ADA conference receives results of HFCS study

Food & Drink Weekly, Oct 11, 2004

High fructose corn syrup (HFCS) cannot be singled out as a unique contributor to obesity, according to a report delivered at this week's Public Health and Community Nutrition Practice Group meeting at the American Dietetic Association Food and Nutrition Conference. The research findings were presented by Maureen Storey, director of the Center for Food and Nutrition Policy (CFNP), an independent research and education center affiliated with Virginia Polytechnic Institute and State University (Virginia Tech). The report was the result of a scientific workshop on HFCS which was co-sponsored by CFNP and the Joint Institute for Food Safety and Applied Nutrition at the University of Maryland. It included leading experts on nutritive sweeteners, carbohydrate chemistry and human metabolism.

"There is simply no credible scientific evidence that HFCS is the cause of rising overweight and obesity rates," said Storey earlier this year when the study was first released. "Overweight and obesity is a serious worldwide health problem and better research is needed to effectively prevent unhealthy weight gain.
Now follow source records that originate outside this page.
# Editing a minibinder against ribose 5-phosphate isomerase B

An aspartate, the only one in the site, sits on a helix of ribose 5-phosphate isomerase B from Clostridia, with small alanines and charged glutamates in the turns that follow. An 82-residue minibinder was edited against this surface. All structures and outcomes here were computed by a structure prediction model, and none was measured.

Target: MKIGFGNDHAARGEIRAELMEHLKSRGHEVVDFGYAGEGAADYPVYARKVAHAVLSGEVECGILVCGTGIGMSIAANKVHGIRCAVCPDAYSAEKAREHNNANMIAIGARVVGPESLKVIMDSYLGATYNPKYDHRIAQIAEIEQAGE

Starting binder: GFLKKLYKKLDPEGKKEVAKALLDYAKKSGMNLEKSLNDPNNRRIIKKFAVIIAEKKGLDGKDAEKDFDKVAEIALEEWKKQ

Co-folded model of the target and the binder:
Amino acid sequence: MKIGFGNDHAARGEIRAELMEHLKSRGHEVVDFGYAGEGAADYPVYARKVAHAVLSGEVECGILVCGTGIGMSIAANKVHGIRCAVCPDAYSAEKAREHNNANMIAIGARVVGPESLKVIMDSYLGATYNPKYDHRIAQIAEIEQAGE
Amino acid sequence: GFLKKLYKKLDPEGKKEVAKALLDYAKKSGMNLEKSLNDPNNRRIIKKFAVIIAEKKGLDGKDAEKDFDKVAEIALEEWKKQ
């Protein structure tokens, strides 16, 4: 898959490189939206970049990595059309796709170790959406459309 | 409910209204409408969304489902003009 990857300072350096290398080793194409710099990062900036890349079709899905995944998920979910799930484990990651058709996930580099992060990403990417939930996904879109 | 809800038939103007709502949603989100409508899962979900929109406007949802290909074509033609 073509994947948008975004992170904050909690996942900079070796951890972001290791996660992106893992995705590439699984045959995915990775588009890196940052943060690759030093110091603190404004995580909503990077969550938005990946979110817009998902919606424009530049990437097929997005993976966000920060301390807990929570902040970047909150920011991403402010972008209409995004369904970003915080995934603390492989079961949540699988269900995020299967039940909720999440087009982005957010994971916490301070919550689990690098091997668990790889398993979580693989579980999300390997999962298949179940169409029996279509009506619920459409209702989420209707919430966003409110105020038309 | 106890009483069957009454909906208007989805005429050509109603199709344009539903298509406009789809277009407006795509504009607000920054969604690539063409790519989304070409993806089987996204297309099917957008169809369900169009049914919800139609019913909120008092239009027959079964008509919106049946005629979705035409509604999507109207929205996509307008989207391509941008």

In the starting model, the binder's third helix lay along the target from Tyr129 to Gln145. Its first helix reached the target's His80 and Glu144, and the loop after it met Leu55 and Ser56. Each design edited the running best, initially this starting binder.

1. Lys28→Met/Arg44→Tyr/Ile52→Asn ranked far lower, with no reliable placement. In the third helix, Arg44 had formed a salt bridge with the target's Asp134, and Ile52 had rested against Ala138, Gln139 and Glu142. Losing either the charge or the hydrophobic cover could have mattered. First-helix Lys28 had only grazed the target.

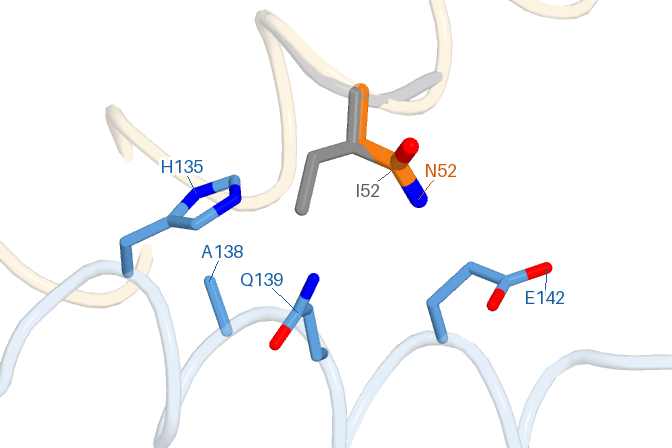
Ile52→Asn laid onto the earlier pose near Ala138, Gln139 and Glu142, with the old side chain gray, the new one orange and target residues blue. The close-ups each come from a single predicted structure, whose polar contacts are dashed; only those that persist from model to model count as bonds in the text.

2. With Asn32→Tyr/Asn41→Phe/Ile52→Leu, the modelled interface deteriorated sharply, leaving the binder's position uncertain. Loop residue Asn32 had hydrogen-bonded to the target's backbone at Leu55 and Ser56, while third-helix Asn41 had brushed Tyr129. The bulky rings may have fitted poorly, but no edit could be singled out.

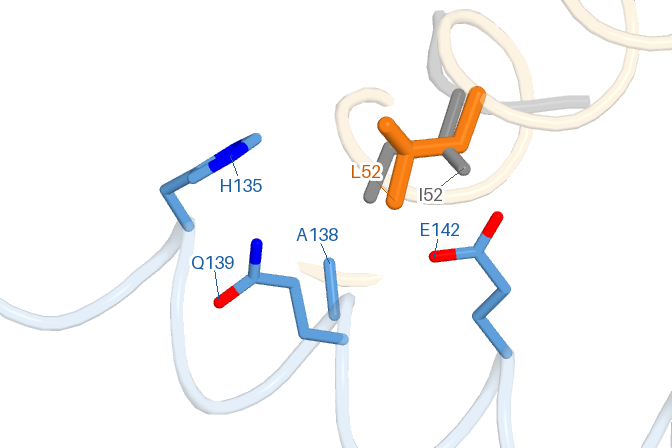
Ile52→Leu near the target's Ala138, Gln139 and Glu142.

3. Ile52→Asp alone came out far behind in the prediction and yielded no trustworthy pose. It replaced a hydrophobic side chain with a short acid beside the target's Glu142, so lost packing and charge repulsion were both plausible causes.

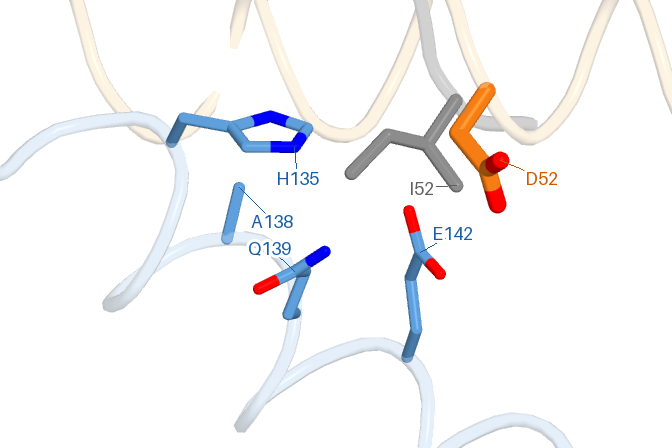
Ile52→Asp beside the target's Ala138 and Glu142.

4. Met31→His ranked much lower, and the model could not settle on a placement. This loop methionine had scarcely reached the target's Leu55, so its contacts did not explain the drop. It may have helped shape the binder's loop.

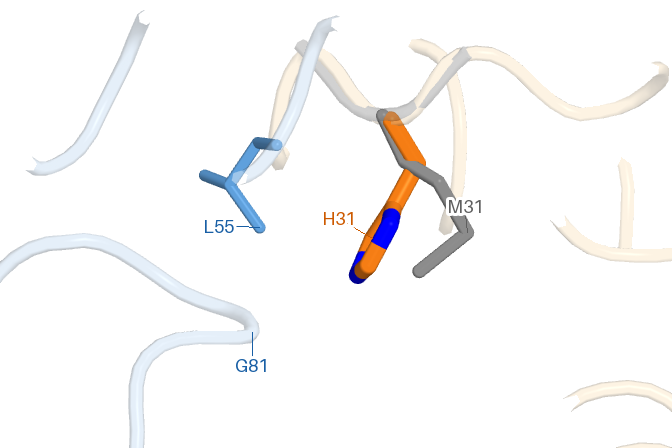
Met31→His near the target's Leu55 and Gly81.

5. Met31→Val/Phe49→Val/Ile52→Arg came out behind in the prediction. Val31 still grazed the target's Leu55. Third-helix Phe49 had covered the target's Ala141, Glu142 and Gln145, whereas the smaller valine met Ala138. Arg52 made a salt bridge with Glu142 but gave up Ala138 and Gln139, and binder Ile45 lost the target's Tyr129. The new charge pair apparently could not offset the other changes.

Unfortunately, recent published commentaries and studies on HFCS have only confused the issue and misinformed the public with regard to a key public health problem."

Storey said suggestions that HFCS is a unique contributor to obesity "are doing a disservice, especially from a public policy perspective." She said there are already too few resources available to address the obesity issue, "and we cannot afford to divert public policy attention toward agenda-driven theories that are unsound scientifically."